Stored data entries

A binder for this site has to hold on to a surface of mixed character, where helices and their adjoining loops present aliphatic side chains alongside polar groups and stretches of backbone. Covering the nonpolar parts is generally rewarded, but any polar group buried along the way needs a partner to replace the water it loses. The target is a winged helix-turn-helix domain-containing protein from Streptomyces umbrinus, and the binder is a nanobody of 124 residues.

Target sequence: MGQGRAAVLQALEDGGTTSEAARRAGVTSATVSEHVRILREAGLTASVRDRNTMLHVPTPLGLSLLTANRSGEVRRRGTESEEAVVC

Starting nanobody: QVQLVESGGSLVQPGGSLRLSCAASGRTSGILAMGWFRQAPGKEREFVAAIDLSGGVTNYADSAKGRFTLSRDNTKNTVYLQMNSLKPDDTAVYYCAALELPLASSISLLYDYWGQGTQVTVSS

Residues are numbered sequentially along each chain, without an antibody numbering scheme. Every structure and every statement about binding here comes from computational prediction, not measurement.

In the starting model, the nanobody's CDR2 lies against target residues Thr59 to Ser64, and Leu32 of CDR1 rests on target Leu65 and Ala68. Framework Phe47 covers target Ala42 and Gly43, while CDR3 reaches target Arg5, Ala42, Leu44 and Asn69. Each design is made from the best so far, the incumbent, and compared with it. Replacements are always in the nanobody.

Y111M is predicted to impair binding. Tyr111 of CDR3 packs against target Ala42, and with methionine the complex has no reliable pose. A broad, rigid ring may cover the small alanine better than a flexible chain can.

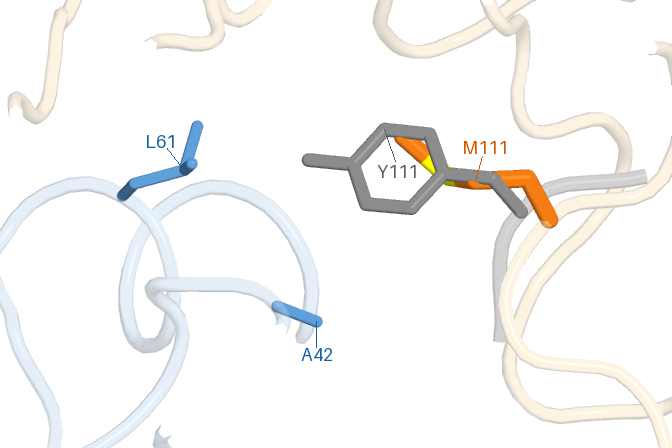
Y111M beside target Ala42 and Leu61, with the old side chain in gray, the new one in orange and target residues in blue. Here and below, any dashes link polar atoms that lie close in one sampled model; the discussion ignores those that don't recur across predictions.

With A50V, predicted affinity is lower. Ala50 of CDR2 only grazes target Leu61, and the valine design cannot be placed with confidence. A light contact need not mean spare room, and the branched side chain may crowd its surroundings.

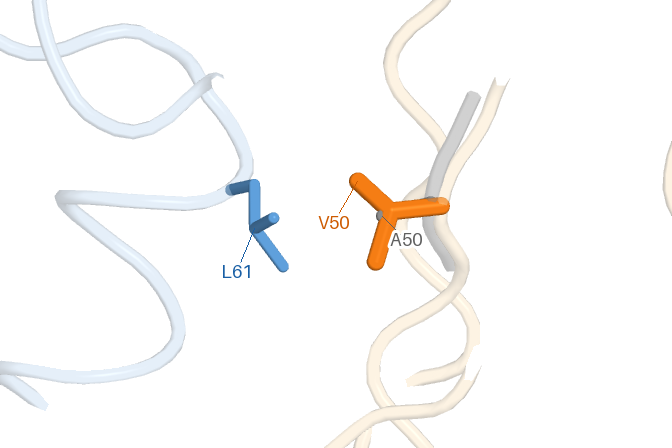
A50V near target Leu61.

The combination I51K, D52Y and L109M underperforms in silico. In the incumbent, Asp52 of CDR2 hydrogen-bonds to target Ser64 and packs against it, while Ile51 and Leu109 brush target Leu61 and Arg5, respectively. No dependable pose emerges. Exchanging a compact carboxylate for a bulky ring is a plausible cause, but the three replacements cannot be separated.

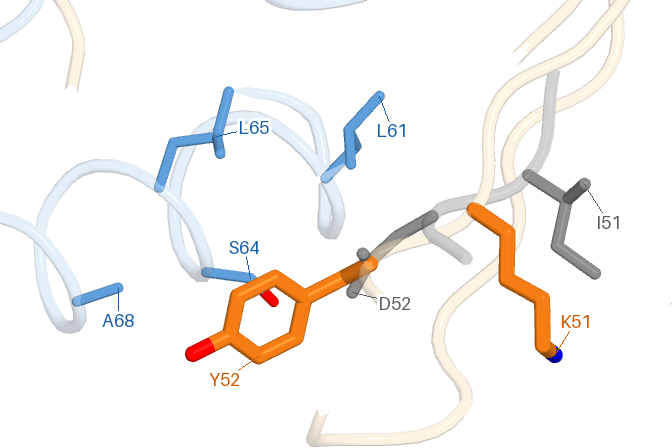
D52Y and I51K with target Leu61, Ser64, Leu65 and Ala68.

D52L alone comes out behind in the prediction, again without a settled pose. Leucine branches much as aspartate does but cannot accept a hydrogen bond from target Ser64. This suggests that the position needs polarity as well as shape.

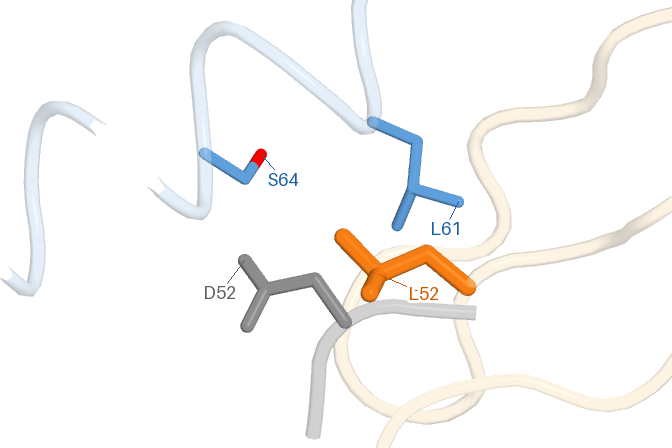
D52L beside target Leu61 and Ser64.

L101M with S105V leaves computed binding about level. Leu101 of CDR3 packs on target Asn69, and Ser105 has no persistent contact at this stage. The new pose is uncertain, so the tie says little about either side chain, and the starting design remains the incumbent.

__Work required__
Using the data above, print only the lines starting at the one with "With A50V, predicted" and ending at the one with "D52L beside target Leu61 and Ser64.", exactly as they stand, minus the pictures.

__Problem solution__
With A50V, predicted affinity is lower. Ala50 of CDR2 only grazes target Leu61, and the valine design cannot be placed with confidence. A light contact need not mean spare room, and the branched side chain may crowd its surroundings.

A50V near target Leu61.

The combination I51K, D52Y and L109M underperforms in silico. In the incumbent, Asp52 of CDR2 hydrogen-bonds to target Ser64 and packs against it, while Ile51 and Leu109 brush target Leu61 and Arg5, respectively. No dependable pose emerges. Exchanging a compact carboxylate for a bulky ring is a plausible cause, but the three replacements cannot be separated.

D52Y and I51K with target Leu61, Ser64, Leu65 and Ala68.

D52L alone comes out behind in the prediction, again without a settled pose. Leucine branches much as aspartate does but cannot accept a hydrogen bond from target Ser64. This suggests that the position needs polarity as well as shape.

D52L beside target Leu61 and Ser64.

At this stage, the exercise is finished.